Most of the experts agree that the best truffles are fresh ones, for example Italians never cook their truffles. Truffle recipes are mainly very simple. White Truffle Tuber Magnatum is favorite with pasta or risotto, and black truffle Tuber Melanosporum is delicious with scrambled eggs.
Black truffle pasta
- Fresh Tagliatelle, 400g
- Garlic, 2 cloves
- Cream, 250 ml
- Truffle olive oil (or regular olive oil)
- Truffles, 20g
- Parmesan cheese
Cook pasta in salted water until al dente. Heat the butter in a pan, add finely minced garlic and cream and cook slowly. Cut 5-7 g of the truffle and add it to the pan too, cooking for 2 minutes. Blend pasta with this cream sauce and serve it with parmesan cheese, oil and truffle slices on the top.
Risotto with truffles
- Rice Carnaroli, 400g
- White wine, 100ml
- Truffles, 20g
- Butte, 40g
- Olive oil
- Parmesan cheese
- Vegetable broth (as much as needed)
Heat the butter in a pan, add finely minced shallot and stir shortly. Add the rice and stir shortly again. Add the wine and cook until it evaporates. Add half a cup of broth and stir. When the liquid has been absorbed, add the broth and cook until al dente. We can add a little bit of cream and butter and parmesan cheese and leave it for a while. Serve with truffle slices on the top.

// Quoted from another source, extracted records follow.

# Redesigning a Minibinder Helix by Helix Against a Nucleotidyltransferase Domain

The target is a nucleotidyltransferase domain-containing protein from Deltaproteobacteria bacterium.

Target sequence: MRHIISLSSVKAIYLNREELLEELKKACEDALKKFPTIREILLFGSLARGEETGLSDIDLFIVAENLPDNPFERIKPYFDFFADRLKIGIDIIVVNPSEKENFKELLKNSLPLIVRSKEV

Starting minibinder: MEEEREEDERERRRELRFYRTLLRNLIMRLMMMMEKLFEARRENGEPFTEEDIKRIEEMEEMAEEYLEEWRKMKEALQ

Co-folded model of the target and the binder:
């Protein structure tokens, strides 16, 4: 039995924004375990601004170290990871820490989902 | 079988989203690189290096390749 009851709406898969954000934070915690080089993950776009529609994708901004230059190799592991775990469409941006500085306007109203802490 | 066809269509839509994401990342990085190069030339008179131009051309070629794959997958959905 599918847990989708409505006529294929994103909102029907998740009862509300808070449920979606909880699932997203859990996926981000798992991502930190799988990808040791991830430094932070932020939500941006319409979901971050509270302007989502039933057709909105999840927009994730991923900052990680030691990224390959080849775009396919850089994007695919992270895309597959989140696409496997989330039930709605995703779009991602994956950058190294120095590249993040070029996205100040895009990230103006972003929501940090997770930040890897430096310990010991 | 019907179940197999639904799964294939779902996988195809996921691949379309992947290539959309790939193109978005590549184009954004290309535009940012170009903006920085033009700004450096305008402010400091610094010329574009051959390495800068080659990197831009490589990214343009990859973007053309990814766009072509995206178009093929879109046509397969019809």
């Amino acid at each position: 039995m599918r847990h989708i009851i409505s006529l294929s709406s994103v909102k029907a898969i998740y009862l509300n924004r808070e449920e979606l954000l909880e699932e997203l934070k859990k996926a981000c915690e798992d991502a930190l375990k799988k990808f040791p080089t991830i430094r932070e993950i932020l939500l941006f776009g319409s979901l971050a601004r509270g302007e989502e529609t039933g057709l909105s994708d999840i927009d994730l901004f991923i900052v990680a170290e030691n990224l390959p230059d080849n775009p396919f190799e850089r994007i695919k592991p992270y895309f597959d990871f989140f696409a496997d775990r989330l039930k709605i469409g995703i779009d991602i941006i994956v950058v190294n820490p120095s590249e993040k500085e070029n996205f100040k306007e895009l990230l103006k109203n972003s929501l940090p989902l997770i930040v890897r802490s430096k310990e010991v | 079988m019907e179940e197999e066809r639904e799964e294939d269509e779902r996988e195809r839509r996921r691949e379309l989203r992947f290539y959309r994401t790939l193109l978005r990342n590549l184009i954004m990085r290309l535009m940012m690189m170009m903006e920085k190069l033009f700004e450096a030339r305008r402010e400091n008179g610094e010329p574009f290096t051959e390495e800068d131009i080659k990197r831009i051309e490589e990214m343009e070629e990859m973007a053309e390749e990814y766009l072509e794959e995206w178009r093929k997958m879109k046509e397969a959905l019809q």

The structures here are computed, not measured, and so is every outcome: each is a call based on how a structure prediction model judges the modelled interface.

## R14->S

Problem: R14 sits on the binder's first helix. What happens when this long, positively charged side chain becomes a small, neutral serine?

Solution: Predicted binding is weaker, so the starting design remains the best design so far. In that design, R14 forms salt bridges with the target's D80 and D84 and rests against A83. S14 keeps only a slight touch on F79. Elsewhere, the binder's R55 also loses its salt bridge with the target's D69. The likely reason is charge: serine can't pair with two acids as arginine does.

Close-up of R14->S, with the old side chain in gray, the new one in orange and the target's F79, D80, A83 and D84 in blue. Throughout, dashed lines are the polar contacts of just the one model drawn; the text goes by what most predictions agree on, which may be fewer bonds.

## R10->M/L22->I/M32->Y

Scrambled Eggs with black truffles
- Olive oil
- Truffle slices
- Sea salt
- Freshly ground black pepper
Beat eggs in a bowl with a little bit of cream and stir. Heat the oil in a saucepan and add the eggs with cream. Sprinkle with salt and black pepper and add the slivers of truffle in the end.
Serve with French baguette and farmhouse butter.
„In fine, the truffle is the very diamond of gastronomy.“
Jean Anthelme Brillat-Savarin
Truffle hunters recommendation!
Do you like Italian bruschettas? Try them a bit differently. Instead of the regular olive oil, dip the baguettes in the truffle oil. Crush the tomatoes on the baguette and then put the avocado slices on the top of the baguette. Sprinkle with fresh black pepper and salt.